Les petits évêques de Vatican II

Dans un article d’octobre 2019, « Où sont les Successeurs des Apôtres ? »[2], nous observions que les évêques d’aujourd’hui se retrouvent en majorité, au sein d’une Église en crise gravissime, dans un consensus mou, alors qu’ils ont dans leur être même de pasteurs et docteurs tout ce qui est nécessaire pour « jeter le feu sur la terre », notamment pour embraser l’Église de l’amour de Dieu et de sa vérité.

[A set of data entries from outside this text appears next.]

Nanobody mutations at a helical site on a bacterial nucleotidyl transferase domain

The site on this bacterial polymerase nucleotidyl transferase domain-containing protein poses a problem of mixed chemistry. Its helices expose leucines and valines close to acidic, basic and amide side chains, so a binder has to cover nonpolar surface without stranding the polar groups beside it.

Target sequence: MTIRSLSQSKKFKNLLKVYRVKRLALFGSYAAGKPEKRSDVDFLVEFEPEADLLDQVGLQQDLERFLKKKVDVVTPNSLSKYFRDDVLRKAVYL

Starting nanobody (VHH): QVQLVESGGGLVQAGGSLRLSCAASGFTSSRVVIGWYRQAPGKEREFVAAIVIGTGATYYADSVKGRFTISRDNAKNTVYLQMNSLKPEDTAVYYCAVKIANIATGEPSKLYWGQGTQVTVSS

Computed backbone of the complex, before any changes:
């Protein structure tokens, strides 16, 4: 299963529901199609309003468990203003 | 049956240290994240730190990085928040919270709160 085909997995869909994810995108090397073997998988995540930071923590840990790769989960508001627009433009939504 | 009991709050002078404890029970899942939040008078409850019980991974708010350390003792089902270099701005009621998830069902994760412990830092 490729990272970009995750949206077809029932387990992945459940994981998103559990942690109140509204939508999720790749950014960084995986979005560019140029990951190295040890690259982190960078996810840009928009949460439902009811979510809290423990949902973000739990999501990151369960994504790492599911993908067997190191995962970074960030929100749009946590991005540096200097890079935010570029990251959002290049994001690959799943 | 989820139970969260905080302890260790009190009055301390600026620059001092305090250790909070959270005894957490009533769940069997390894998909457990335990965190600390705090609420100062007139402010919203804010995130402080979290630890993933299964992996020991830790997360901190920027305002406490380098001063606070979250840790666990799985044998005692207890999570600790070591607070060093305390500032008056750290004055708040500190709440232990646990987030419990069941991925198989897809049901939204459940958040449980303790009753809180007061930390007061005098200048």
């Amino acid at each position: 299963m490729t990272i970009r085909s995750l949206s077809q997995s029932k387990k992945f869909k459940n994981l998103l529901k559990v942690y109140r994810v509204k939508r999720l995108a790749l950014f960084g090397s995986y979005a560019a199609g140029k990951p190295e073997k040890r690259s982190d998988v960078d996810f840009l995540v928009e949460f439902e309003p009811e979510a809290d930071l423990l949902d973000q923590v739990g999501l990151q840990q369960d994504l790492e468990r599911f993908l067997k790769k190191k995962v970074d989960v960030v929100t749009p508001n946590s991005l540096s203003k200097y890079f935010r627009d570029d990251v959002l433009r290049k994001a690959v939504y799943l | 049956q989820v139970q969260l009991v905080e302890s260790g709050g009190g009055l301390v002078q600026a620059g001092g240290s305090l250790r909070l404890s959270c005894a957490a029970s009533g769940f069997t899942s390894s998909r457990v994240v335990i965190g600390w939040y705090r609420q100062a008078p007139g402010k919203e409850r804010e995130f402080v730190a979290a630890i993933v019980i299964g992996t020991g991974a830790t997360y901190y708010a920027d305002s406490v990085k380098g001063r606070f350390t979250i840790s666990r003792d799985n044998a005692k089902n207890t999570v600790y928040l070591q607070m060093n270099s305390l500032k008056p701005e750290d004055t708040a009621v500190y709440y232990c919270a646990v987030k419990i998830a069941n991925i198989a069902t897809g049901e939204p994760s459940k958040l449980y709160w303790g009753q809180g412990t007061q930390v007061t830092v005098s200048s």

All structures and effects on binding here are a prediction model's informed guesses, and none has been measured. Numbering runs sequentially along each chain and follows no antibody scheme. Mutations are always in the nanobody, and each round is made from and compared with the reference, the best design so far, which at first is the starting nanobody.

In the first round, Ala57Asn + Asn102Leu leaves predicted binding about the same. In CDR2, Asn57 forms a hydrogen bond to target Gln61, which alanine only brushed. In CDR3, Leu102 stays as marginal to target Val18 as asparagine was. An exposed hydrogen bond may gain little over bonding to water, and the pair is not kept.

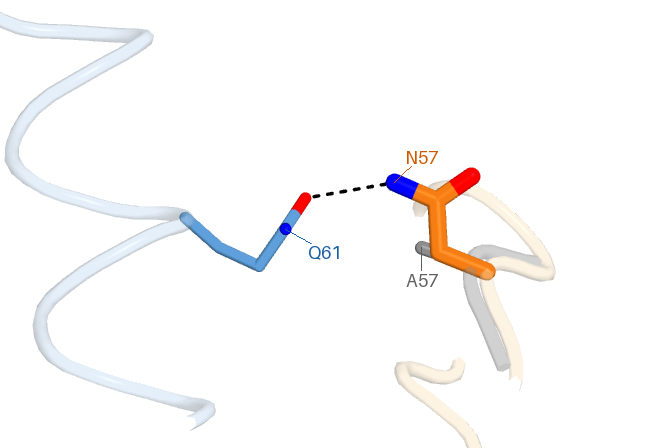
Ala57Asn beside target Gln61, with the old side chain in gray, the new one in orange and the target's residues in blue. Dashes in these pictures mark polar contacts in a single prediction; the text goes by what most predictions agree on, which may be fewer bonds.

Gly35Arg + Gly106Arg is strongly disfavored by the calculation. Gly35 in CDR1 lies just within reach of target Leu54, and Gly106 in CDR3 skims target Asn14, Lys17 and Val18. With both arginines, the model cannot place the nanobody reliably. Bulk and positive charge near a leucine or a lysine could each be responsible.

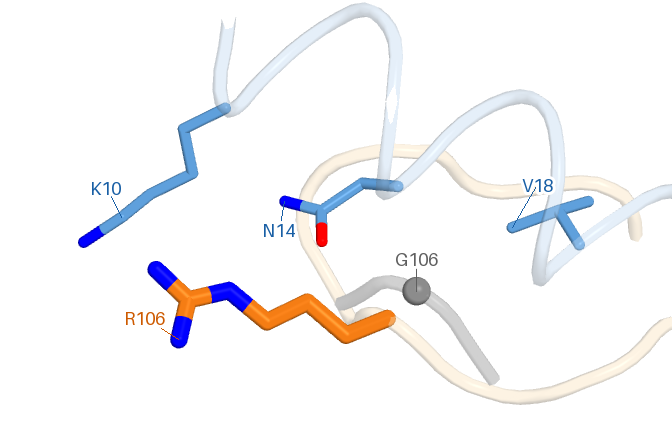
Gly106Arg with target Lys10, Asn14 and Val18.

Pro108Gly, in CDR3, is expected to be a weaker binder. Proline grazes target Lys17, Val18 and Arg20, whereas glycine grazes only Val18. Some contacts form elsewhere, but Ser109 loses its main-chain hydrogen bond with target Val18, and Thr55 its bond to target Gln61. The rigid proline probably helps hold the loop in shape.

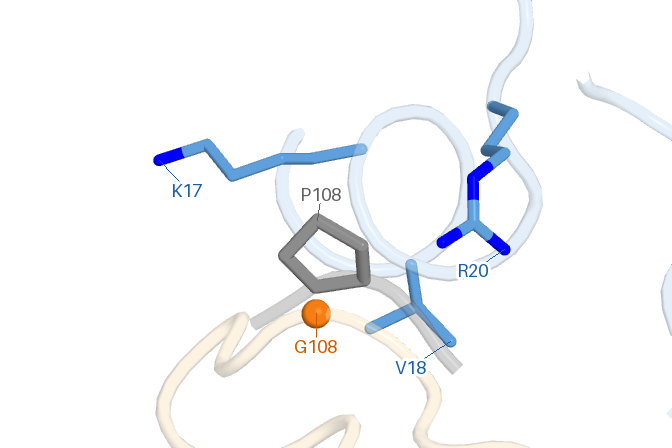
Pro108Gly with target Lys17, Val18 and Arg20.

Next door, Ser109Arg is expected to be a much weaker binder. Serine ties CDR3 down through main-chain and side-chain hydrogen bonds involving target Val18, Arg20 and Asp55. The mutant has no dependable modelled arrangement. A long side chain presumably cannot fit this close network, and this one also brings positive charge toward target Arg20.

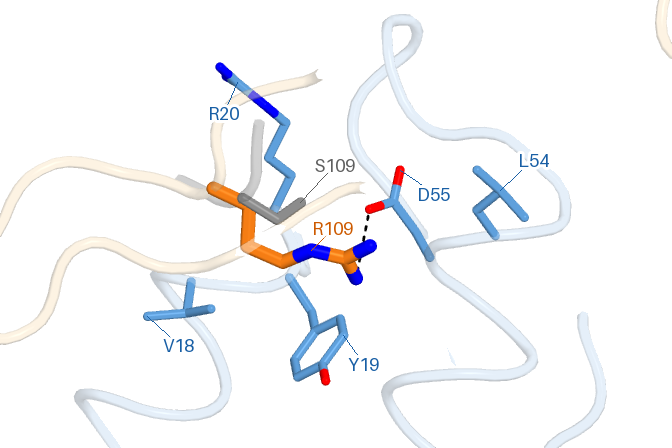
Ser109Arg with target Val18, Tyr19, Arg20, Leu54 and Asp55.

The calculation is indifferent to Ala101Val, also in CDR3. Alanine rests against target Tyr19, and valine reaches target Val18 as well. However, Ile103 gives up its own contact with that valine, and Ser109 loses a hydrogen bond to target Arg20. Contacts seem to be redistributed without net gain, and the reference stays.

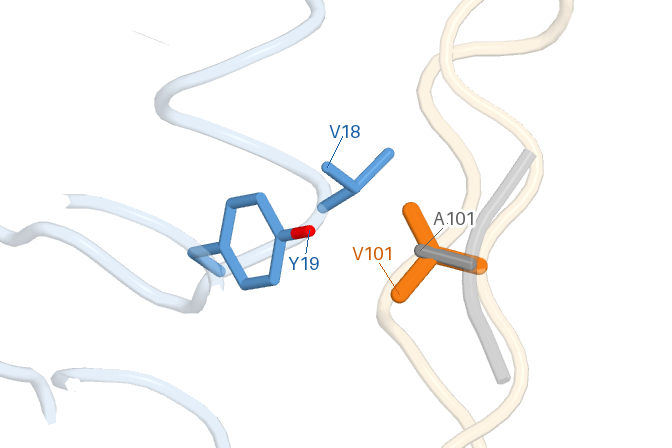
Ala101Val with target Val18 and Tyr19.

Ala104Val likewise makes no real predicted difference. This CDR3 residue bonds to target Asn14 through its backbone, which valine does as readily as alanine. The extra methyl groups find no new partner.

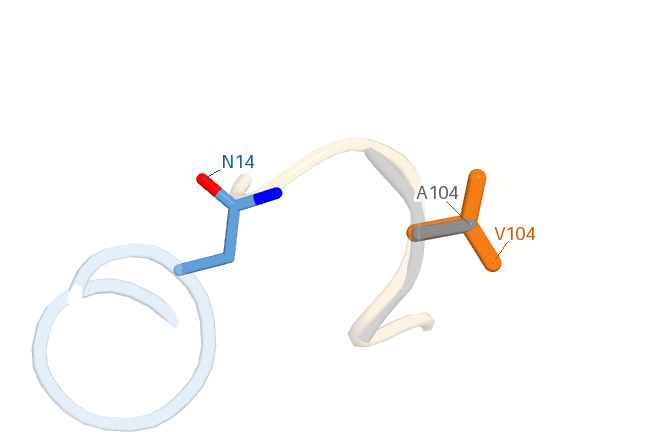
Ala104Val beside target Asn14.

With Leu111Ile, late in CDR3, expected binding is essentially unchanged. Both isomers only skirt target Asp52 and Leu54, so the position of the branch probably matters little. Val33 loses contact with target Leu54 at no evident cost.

Paradoxalement, Vatican II, dont on disait qu’il devait être le concile des évêques, destiné à  rétablir l’équilibre faussé par Vatican I, concile du pape, n’a qu’instauré une autre forme de centralisation, l’évêque conciliaire enserré dans un réseau idéologique, se trouvant bien plus dépendant de Rome qu’il ne l’était jadis.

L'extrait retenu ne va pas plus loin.